- **The problem**: Filtering the records below, copy only those lines that include the word "with".

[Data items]

-- -- --

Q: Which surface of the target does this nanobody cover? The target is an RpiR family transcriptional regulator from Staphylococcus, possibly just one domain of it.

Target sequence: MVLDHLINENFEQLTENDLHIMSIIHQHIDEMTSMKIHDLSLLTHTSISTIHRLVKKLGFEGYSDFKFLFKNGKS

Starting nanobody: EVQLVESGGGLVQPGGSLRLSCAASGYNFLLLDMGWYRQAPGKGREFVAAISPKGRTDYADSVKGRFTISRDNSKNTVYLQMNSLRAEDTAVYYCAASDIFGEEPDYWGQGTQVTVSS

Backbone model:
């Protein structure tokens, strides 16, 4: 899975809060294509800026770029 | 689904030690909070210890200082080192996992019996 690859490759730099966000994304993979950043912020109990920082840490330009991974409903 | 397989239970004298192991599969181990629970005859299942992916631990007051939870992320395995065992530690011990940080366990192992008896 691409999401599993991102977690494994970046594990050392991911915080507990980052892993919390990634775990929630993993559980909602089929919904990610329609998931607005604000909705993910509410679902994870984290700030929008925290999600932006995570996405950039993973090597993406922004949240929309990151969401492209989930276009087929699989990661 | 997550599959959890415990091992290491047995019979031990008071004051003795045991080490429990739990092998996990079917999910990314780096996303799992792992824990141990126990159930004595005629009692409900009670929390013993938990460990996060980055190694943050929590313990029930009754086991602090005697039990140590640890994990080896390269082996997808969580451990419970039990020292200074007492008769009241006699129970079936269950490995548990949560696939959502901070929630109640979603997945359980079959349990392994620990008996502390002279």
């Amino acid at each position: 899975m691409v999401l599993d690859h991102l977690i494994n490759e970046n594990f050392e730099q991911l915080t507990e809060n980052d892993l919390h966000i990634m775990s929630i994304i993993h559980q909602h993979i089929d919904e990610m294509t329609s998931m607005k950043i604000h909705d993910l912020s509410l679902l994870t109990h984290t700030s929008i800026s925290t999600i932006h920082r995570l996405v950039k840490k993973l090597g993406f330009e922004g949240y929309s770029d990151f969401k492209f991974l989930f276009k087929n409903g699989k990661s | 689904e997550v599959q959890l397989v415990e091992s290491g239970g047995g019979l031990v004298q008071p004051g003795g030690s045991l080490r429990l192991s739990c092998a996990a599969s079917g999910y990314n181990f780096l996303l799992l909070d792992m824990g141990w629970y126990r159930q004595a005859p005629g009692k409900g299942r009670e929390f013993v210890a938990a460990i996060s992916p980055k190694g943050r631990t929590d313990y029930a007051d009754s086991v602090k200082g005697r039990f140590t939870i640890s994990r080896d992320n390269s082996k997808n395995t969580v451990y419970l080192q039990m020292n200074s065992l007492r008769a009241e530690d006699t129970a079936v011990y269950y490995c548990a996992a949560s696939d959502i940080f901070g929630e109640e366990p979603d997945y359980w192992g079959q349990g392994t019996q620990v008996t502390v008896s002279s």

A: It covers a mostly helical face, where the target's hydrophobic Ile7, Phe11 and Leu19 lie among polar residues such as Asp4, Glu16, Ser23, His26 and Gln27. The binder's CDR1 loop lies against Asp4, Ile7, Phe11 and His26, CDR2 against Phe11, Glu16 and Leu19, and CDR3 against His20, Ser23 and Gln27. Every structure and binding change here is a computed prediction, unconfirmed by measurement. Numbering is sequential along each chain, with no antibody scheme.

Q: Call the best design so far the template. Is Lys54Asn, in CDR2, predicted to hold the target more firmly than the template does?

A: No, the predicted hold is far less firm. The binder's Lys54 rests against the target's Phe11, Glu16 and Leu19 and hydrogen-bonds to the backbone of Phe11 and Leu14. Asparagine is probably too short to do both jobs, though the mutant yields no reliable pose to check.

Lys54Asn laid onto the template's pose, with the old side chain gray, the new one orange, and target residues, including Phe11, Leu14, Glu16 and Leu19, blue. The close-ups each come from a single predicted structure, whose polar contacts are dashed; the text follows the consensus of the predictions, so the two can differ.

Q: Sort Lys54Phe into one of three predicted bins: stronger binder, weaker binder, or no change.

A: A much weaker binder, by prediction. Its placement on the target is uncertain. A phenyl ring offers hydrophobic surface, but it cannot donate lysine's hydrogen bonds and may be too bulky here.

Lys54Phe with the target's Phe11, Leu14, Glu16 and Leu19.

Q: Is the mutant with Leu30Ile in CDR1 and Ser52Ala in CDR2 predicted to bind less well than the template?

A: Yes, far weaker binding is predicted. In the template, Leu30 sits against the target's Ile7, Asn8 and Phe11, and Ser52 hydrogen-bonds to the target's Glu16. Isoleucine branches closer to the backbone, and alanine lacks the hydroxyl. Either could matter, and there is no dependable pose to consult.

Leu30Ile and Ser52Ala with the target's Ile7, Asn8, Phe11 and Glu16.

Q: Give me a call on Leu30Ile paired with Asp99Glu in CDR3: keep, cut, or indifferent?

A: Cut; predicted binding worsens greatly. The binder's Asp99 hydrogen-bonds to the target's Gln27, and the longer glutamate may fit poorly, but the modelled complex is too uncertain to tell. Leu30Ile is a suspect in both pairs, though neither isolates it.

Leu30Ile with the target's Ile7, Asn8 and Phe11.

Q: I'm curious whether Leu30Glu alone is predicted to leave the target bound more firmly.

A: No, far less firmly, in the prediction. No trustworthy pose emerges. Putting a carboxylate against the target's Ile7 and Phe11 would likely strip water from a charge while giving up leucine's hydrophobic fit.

-- -- --

- **Response area**:
A: It covers a mostly helical face, where the target's hydrophobic Ile7, Phe11 and Leu19 lie among polar residues such as Asp4, Glu16, Ser23, His26 and Gln27. The binder's CDR1 loop lies against Asp4, Ile7, Phe11 and His26, CDR2 against Phe11, Glu16 and Leu19, and CDR3 against His20, Ser23 and Gln27. Every structure and binding change here is a computed prediction, unconfirmed by measurement. Numbering is sequential along each chain, with no antibody scheme.
Lys54Asn laid onto the template's pose, with the old side chain gray, the new one orange, and target residues, including Phe11, Leu14, Glu16 and Leu19, blue. The close-ups each come from a single predicted structure, whose polar contacts are dashed; the text follows the consensus of the predictions, so the two can differ.
Lys54Phe with the target's Phe11, Leu14, Glu16 and Leu19.
Q: Is the mutant with Leu30Ile in CDR1 and Ser52Ala in CDR2 predicted to bind less well than the template?
Leu30Ile and Ser52Ala with the target's Ile7, Asn8, Phe11 and Glu16.
Q: Give me a call on Leu30Ile paired with Asp99Glu in CDR3: keep, cut, or indifferent?
Leu30Ile with the target's Ile7, Asn8 and Phe11.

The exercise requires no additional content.